== EXERCISE DETAILS ==
Among the entries that follow, find the lines containing the string "every" and copy them.

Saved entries
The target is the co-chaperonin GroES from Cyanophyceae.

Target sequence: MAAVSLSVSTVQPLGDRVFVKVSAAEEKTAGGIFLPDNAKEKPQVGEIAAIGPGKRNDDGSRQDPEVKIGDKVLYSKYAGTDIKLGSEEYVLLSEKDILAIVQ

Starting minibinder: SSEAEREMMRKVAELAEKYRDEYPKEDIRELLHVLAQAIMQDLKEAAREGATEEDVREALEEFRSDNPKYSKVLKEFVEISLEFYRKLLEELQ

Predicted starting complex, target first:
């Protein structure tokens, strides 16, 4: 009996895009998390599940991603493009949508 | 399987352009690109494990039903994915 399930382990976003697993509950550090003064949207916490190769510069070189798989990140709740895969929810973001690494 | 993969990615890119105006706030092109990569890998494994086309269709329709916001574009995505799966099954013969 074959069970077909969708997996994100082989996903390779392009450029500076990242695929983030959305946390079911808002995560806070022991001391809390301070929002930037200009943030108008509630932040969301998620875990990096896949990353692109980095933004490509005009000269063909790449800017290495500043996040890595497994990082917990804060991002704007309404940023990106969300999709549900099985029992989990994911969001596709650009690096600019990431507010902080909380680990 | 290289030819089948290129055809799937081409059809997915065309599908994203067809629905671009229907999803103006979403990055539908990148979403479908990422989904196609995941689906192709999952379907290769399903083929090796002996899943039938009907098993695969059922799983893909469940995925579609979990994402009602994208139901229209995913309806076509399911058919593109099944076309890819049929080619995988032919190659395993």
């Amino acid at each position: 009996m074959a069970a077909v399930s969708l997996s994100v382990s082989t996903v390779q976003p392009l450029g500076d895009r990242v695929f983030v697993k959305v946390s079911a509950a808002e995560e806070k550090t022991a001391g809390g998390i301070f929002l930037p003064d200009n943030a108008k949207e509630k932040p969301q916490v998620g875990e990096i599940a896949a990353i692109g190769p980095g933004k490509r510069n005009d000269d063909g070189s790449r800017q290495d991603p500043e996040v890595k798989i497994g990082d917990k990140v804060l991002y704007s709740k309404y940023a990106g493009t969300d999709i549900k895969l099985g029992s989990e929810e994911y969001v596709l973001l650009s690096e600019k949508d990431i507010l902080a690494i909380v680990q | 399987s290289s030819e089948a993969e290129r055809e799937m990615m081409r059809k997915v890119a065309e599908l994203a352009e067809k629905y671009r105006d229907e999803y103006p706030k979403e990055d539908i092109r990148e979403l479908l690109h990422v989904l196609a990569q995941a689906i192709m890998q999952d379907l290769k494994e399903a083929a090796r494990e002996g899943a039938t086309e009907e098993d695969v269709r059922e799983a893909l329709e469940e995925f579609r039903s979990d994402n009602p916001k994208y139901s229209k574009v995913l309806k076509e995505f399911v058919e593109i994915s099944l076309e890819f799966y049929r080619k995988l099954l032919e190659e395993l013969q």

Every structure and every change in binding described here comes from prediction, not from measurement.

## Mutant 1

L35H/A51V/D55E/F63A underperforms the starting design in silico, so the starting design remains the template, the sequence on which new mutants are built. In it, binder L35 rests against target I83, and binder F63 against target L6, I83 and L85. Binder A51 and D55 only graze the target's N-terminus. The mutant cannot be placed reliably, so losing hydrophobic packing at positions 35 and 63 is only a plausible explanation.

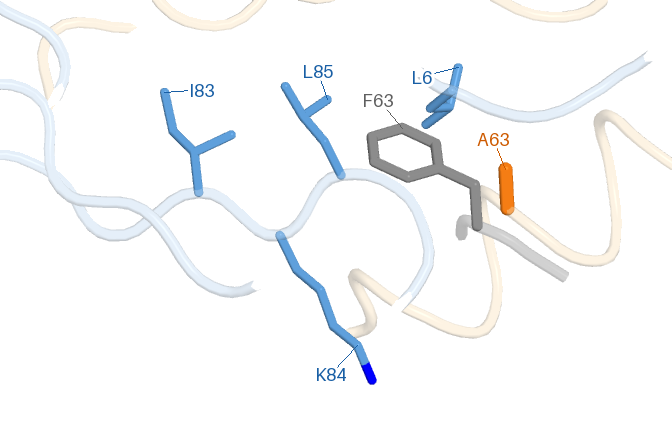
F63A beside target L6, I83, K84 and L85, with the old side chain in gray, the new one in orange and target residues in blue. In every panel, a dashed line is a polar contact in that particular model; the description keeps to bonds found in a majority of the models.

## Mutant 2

== SOLUTION BELOW ==
Every structure and every change in binding described here comes from prediction, not from measurement.
F63A beside target L6, I83, K84 and L85, with the old side chain in gray, the new one in orange and target residues in blue. In every panel, a dashed line is a polar contact in that particular model; the description keeps to bonds found in a majority of the models.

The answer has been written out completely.